(Data excerpts)
────────────────────
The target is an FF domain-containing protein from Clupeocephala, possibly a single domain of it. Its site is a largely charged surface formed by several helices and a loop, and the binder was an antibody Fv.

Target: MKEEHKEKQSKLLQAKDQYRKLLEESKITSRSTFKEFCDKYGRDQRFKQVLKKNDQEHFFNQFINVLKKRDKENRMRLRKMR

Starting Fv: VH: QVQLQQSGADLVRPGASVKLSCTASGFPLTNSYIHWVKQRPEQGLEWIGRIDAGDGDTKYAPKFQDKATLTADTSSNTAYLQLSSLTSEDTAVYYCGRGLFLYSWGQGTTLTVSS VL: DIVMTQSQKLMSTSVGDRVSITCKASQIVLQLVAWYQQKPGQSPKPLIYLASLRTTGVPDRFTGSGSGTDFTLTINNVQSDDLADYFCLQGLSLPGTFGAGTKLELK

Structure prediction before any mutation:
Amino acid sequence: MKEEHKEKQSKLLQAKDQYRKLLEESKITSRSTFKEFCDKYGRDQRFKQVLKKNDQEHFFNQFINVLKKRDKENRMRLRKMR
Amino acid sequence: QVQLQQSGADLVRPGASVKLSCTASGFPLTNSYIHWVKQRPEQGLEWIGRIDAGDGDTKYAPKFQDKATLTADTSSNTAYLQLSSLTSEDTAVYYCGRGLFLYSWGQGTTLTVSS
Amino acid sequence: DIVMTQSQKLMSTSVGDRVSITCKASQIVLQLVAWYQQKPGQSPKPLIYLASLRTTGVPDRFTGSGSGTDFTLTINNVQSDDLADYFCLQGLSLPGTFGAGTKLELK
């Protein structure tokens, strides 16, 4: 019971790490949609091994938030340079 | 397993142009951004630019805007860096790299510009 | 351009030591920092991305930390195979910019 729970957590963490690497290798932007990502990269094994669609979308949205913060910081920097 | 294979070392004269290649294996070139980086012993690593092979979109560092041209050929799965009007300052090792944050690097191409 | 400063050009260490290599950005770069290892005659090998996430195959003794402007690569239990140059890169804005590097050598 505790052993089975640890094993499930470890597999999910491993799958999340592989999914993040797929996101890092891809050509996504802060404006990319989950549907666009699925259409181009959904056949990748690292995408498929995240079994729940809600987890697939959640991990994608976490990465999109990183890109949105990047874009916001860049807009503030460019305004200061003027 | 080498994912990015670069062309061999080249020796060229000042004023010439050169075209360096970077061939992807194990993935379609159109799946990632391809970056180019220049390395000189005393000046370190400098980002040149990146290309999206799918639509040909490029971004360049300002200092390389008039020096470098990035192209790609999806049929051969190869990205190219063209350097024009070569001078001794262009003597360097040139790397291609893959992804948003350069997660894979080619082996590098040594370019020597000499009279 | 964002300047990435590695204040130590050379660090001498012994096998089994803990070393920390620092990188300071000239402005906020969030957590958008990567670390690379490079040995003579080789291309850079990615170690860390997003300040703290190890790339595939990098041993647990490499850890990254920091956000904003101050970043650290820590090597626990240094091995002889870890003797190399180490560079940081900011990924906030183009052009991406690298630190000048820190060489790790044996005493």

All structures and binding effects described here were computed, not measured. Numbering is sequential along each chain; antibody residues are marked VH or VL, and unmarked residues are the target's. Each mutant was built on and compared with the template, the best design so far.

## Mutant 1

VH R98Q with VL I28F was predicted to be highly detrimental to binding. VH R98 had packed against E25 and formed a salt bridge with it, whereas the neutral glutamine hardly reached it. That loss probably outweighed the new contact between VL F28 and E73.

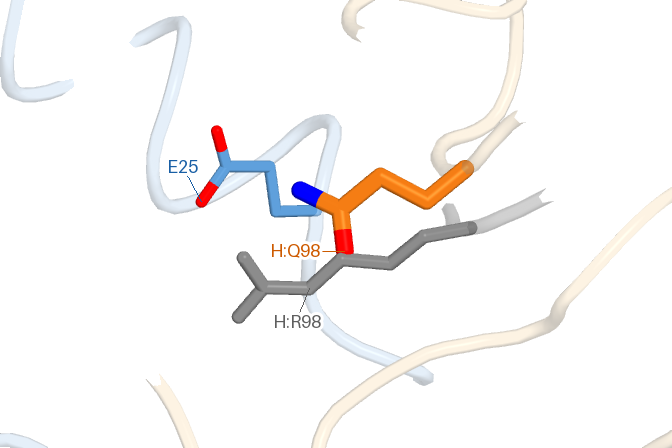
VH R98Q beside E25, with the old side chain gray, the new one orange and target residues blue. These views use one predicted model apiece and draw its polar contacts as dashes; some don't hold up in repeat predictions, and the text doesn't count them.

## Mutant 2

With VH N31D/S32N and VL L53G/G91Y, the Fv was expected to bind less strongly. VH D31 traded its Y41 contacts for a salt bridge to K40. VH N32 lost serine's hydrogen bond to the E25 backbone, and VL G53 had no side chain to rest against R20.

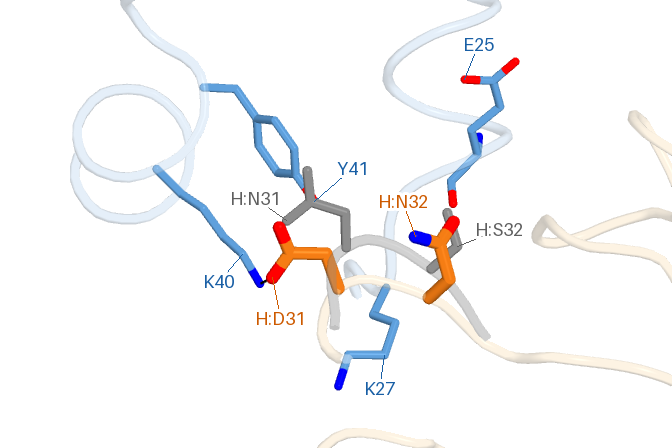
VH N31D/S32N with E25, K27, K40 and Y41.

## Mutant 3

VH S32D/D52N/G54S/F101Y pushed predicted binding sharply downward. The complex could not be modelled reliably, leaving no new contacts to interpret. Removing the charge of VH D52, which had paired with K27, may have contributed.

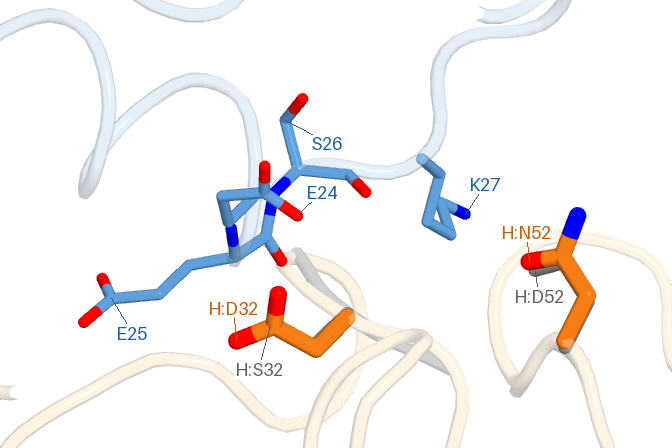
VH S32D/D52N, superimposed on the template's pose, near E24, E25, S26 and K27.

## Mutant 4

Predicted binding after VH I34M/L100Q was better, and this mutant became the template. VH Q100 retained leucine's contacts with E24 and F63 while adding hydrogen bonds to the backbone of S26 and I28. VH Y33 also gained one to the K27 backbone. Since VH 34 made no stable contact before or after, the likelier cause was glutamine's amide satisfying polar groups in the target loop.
────────────────────
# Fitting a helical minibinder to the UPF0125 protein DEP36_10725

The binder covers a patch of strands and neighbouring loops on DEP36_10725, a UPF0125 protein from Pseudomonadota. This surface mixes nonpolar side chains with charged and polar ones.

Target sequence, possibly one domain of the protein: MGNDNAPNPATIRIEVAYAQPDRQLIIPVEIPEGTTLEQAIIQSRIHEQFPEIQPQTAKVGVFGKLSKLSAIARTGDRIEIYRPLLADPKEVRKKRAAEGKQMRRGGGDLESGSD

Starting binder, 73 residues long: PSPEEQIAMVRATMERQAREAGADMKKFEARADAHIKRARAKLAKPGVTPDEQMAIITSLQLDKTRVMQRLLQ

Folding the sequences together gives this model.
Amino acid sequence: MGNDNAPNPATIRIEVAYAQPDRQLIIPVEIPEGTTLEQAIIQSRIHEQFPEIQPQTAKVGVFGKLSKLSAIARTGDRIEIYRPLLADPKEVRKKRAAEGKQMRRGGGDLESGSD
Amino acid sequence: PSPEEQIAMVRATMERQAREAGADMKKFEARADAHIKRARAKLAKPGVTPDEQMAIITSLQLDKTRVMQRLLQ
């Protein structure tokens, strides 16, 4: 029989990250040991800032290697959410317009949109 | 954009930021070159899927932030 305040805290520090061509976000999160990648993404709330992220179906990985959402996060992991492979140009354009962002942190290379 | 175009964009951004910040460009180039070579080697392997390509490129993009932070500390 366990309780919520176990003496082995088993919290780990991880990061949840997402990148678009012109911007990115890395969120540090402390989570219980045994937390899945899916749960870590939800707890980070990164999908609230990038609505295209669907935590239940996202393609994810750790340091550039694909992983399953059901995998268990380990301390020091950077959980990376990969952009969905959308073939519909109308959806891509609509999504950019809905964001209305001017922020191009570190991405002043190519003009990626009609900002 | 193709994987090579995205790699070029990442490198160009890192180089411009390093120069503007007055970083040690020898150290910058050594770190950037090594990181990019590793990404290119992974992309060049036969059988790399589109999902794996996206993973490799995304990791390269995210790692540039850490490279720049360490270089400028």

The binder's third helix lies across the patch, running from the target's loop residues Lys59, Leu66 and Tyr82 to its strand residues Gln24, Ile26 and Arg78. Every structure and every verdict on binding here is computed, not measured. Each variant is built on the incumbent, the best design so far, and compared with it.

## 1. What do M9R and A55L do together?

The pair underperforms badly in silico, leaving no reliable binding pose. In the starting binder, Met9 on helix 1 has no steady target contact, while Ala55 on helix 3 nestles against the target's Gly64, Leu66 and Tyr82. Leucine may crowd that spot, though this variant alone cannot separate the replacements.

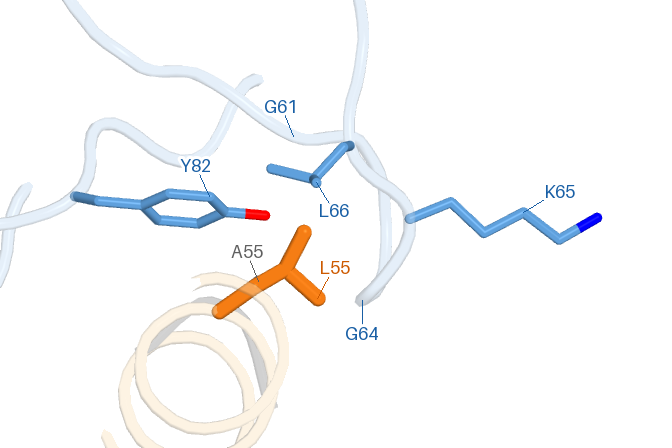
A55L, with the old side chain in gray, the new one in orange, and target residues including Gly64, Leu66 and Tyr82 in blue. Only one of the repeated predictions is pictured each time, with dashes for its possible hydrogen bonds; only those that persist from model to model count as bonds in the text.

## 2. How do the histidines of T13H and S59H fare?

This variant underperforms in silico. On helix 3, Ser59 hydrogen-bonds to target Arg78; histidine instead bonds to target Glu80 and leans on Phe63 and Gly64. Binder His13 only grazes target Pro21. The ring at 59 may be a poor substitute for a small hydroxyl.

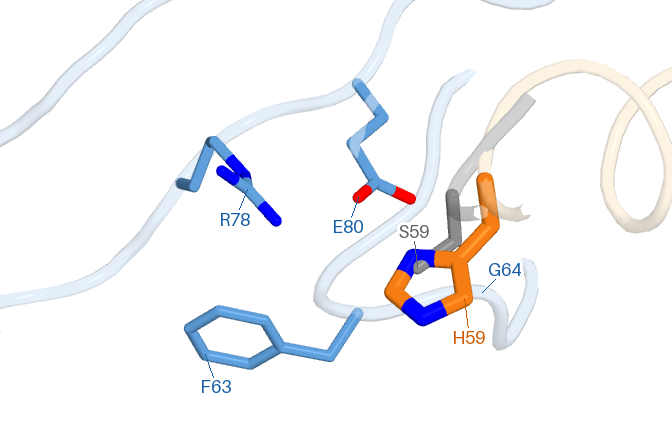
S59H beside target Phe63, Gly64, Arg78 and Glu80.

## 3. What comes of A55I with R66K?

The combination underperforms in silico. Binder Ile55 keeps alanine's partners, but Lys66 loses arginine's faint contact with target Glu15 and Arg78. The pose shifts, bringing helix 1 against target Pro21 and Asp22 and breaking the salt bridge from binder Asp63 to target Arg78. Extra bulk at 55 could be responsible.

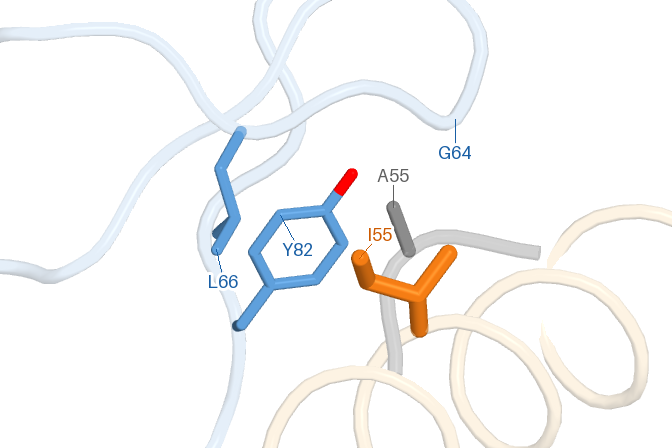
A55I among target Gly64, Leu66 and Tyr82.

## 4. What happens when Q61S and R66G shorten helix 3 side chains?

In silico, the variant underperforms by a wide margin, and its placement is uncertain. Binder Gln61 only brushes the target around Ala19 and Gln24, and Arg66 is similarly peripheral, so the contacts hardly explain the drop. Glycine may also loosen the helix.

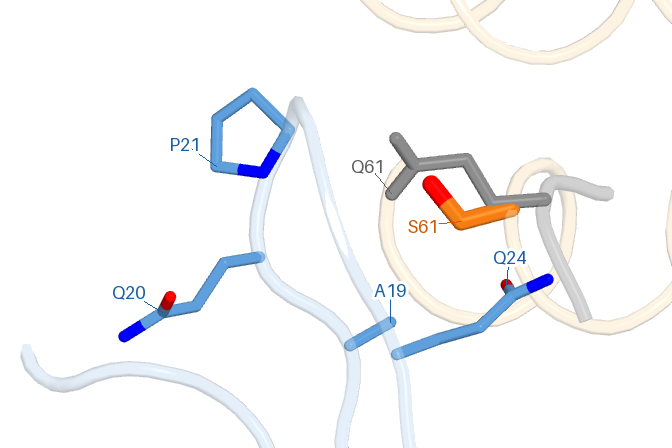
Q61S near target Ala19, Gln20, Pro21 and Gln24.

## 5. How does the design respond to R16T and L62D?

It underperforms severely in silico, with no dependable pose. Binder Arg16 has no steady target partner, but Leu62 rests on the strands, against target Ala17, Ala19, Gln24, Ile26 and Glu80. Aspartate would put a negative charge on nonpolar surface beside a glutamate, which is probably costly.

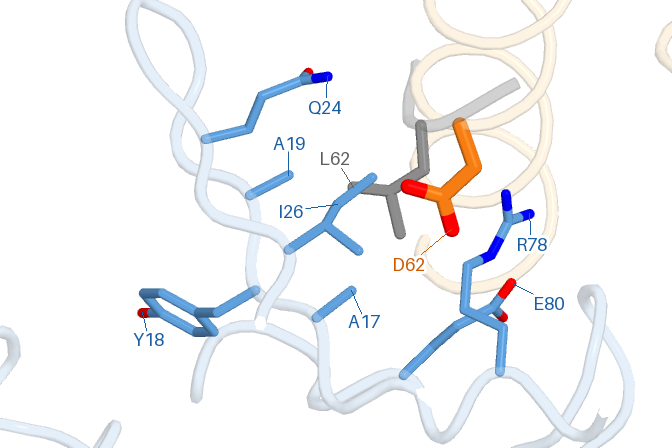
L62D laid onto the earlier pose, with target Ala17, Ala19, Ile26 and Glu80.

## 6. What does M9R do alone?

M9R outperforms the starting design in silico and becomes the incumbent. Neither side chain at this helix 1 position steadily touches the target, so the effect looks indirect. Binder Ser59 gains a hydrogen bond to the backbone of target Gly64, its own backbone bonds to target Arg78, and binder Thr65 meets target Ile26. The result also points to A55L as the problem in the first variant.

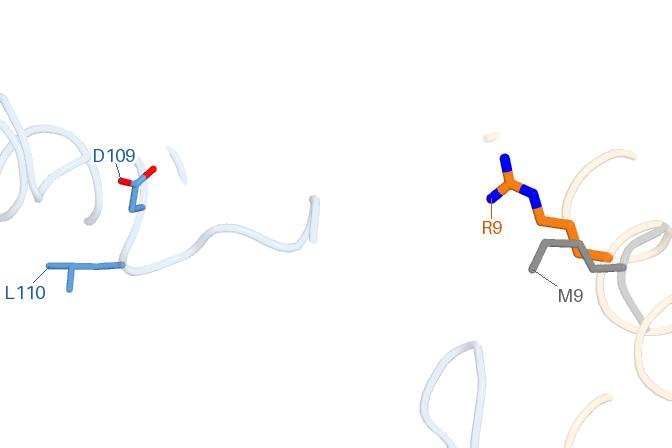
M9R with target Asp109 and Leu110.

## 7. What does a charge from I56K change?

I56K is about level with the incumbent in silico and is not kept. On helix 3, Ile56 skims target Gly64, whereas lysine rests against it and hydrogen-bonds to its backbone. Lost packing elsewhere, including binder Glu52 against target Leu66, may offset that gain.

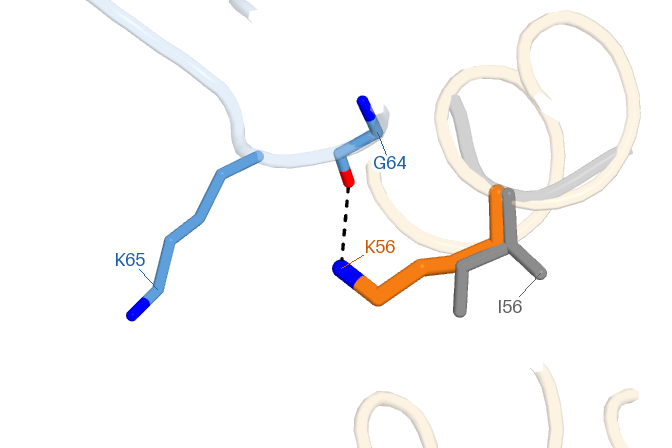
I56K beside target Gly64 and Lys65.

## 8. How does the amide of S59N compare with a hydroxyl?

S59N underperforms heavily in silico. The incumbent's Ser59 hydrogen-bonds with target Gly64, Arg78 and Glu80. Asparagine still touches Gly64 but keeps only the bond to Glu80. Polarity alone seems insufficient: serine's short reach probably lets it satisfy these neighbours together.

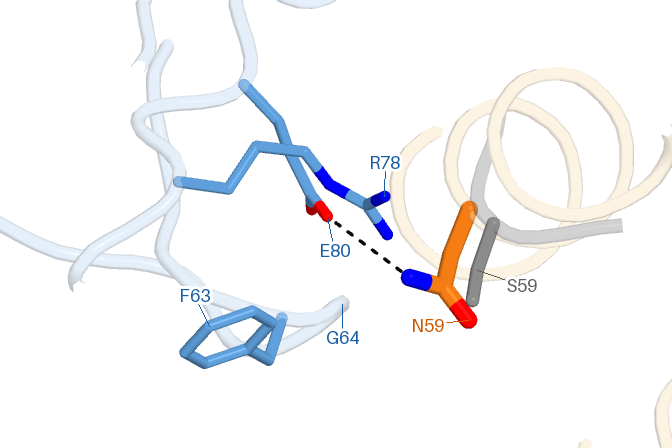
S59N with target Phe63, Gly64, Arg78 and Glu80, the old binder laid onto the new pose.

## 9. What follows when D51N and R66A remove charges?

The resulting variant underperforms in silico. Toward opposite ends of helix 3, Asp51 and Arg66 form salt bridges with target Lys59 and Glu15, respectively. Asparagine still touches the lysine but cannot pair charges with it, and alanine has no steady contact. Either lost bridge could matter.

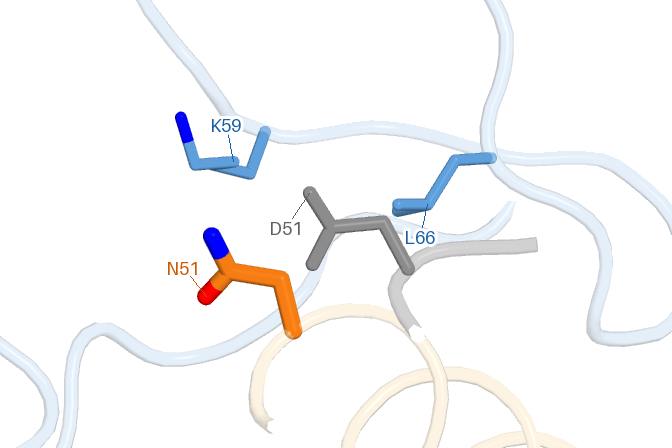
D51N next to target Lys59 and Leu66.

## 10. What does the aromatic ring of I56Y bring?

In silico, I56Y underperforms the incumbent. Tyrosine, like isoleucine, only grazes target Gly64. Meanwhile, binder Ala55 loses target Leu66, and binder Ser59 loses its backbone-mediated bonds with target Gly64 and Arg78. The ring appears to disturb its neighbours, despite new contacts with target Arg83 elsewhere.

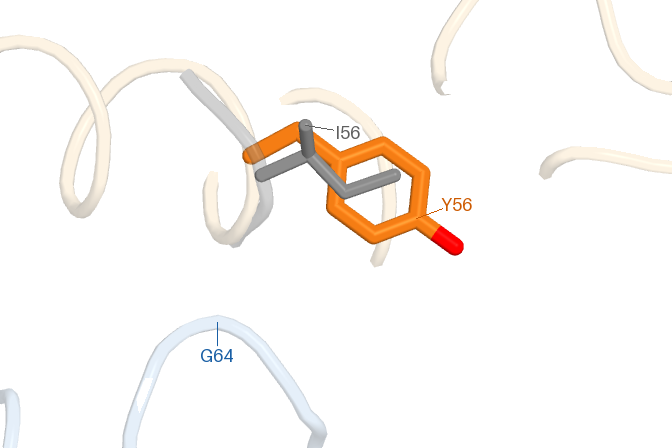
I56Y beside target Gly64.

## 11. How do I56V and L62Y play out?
────────────────────
(Work task) Go through the entries and count the lines where the word "What" appears; give only the count.

(Written solution) 7